Movies Are ??? Than Ever

The movie There Will be Blood has been hailed with near unanimous critical praise. The word among the cognoscenti is that it’s a lock for Best Picture. Thus it was with high expectations that I recently attended a showing. Well, Oscar sure thing or not, the principal accolade it got from me during its two hours and thirty-eight minutes was my most-glances-at-my-watch-during-a-movie award. Seventeen glances, if memory serves me.

Which got me to thinking, are not movies longer than they used to be? Or have to be? Or am I just emulating the younger generation; is it that my attention span is getting shorter?

I remember that during the heyday of the Hollywood studio system, the directors were simply employees of the studios (along with the actors and all the other talent). They were given a budget, and they adhered to it or else they found themselves on a new milk route in the morning. Louis B. Mayer (or Harry Cohn, or Jack Warner, or any of the studio bosses) would tell the director that he’s got this much money and that many people to bring in a 90-minute movie, and that’s it.

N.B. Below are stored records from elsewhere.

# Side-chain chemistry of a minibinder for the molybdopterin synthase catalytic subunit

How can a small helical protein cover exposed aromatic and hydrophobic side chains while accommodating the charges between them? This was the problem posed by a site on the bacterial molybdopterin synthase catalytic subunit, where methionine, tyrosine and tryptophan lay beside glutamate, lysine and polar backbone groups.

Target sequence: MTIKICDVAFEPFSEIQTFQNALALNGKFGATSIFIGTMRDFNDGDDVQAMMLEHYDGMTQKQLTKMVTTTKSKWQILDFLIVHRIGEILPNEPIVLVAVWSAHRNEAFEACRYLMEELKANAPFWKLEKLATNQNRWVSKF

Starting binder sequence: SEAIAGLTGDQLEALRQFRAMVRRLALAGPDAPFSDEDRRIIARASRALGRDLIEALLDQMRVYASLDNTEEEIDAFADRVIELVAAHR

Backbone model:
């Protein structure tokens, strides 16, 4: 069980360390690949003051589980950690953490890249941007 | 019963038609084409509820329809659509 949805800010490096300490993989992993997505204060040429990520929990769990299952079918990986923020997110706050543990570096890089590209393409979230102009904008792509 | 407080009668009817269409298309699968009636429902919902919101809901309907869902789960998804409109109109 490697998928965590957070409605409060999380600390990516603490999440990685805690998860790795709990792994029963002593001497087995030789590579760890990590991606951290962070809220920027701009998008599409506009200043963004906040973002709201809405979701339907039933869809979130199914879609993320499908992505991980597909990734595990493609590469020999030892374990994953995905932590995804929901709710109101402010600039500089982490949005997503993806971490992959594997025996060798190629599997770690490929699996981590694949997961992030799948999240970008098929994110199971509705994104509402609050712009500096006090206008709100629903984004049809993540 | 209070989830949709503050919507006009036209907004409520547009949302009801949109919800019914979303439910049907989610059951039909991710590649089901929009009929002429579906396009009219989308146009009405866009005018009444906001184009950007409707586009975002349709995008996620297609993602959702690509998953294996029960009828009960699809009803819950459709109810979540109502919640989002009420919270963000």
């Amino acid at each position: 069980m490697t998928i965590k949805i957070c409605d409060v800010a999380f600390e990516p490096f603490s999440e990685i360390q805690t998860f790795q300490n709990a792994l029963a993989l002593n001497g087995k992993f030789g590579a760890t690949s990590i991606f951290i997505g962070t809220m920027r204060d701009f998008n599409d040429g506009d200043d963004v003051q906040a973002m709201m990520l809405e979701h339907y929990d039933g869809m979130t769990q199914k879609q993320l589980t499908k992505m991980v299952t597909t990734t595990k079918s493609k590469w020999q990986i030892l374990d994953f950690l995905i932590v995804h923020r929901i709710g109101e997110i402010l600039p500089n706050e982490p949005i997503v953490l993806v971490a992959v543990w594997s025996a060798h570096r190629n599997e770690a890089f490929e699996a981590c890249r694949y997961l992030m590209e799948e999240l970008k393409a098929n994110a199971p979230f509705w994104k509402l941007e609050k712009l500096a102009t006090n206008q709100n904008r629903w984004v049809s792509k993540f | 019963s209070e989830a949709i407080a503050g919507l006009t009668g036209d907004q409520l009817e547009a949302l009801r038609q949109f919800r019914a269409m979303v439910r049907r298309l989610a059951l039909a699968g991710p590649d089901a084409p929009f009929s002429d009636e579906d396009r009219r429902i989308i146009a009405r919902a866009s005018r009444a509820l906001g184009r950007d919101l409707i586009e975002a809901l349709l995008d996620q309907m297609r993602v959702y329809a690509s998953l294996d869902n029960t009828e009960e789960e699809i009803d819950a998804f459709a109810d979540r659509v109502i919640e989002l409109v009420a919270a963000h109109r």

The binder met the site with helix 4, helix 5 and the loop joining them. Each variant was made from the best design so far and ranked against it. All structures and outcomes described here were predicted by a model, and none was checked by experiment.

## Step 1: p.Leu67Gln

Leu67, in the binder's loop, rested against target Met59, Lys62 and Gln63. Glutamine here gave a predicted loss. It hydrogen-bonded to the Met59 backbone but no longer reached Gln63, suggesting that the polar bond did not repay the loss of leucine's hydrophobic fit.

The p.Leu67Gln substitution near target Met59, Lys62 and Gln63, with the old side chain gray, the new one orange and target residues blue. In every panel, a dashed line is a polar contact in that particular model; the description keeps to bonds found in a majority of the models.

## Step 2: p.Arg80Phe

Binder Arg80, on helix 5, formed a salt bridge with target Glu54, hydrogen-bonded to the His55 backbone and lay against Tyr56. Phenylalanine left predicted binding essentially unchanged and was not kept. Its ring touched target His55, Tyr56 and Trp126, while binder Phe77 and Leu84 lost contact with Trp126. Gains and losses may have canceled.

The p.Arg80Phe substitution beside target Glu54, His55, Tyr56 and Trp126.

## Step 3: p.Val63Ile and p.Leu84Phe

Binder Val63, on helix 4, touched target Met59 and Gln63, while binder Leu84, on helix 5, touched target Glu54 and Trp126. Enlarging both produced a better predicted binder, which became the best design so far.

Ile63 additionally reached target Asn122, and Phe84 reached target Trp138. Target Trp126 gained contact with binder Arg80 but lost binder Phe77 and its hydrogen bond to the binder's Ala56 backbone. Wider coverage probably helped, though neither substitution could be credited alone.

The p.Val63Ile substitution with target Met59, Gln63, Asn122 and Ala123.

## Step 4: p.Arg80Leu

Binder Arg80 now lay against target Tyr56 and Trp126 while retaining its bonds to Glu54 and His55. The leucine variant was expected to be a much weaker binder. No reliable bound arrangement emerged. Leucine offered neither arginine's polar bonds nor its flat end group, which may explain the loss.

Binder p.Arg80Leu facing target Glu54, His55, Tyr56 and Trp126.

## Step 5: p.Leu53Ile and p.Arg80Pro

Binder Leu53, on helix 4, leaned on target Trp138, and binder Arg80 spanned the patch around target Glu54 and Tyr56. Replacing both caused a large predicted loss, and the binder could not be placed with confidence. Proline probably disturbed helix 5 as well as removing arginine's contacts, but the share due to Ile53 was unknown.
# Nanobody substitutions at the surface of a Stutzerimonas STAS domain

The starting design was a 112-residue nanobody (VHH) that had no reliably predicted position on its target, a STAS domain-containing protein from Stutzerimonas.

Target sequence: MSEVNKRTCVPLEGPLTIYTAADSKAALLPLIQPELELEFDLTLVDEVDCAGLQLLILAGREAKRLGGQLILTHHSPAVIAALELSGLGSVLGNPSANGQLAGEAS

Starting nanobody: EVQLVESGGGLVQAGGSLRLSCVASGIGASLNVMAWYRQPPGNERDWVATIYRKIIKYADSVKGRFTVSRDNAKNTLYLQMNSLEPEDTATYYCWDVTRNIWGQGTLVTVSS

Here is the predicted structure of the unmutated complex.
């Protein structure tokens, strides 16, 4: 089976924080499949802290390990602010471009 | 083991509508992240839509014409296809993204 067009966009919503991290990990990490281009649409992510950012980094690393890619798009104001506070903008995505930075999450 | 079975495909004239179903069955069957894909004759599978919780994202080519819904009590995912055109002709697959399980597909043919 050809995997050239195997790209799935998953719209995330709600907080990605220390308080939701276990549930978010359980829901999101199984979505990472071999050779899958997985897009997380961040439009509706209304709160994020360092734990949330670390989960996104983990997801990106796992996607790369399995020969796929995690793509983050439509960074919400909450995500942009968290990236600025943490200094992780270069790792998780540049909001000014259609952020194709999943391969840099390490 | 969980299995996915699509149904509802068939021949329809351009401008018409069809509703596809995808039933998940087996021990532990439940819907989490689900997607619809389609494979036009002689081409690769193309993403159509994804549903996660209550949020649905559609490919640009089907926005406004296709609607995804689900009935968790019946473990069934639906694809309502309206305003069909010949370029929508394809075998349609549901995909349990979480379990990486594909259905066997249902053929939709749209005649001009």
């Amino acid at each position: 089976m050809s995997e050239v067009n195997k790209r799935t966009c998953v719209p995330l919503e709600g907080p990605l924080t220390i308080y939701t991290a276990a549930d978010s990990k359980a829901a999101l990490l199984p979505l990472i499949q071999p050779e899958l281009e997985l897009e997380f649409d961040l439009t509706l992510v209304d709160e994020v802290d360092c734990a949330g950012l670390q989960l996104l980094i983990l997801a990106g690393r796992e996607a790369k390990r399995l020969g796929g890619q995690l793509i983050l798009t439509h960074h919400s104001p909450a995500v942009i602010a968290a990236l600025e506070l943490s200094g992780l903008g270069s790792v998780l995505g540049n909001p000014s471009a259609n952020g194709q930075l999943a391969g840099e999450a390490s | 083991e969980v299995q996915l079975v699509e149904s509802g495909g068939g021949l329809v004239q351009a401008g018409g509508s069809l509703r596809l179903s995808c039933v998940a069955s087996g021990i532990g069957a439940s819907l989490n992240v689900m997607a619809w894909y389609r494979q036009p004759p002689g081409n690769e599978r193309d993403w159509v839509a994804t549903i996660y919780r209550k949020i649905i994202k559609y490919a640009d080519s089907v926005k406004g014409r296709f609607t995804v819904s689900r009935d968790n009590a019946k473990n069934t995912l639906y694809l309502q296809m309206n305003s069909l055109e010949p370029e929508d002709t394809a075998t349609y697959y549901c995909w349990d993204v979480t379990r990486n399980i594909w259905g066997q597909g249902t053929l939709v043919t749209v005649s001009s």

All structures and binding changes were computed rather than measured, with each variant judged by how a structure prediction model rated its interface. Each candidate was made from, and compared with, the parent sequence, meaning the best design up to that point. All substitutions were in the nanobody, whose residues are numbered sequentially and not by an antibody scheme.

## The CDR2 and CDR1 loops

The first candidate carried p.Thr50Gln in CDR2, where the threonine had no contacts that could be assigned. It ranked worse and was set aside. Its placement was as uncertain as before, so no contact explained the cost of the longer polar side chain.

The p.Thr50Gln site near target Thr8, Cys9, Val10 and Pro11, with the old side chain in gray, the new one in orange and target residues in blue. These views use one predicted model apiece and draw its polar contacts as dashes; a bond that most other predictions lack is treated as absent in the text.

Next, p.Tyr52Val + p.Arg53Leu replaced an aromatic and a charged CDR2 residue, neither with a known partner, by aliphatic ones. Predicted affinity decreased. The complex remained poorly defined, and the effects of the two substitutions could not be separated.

Today, of course, the whole system has changed. In particular, the director is not only not an employee, he’s an
auteur. And more often than not, he has final-cut rights. So it seems clear that in this new world of film-making, there are few constraints on a movie’s length. Few checks and balances. Is this the case? Are movies indeed longer than they used to be?

To attempt to answer this question other than anecdotally, I decided to look at the lengths of Academy Award nominees in recent years (2003-2007) and compare them with lengths of movies made 70 years ago at the height of the studio system (1933-1937). Here are the results:
Picture 8
So to the extent my samples are representative of the entire industry, movies are longer than they used to be, 23 minutes longer. (Whatever happened to the fabled cutting-room floor?)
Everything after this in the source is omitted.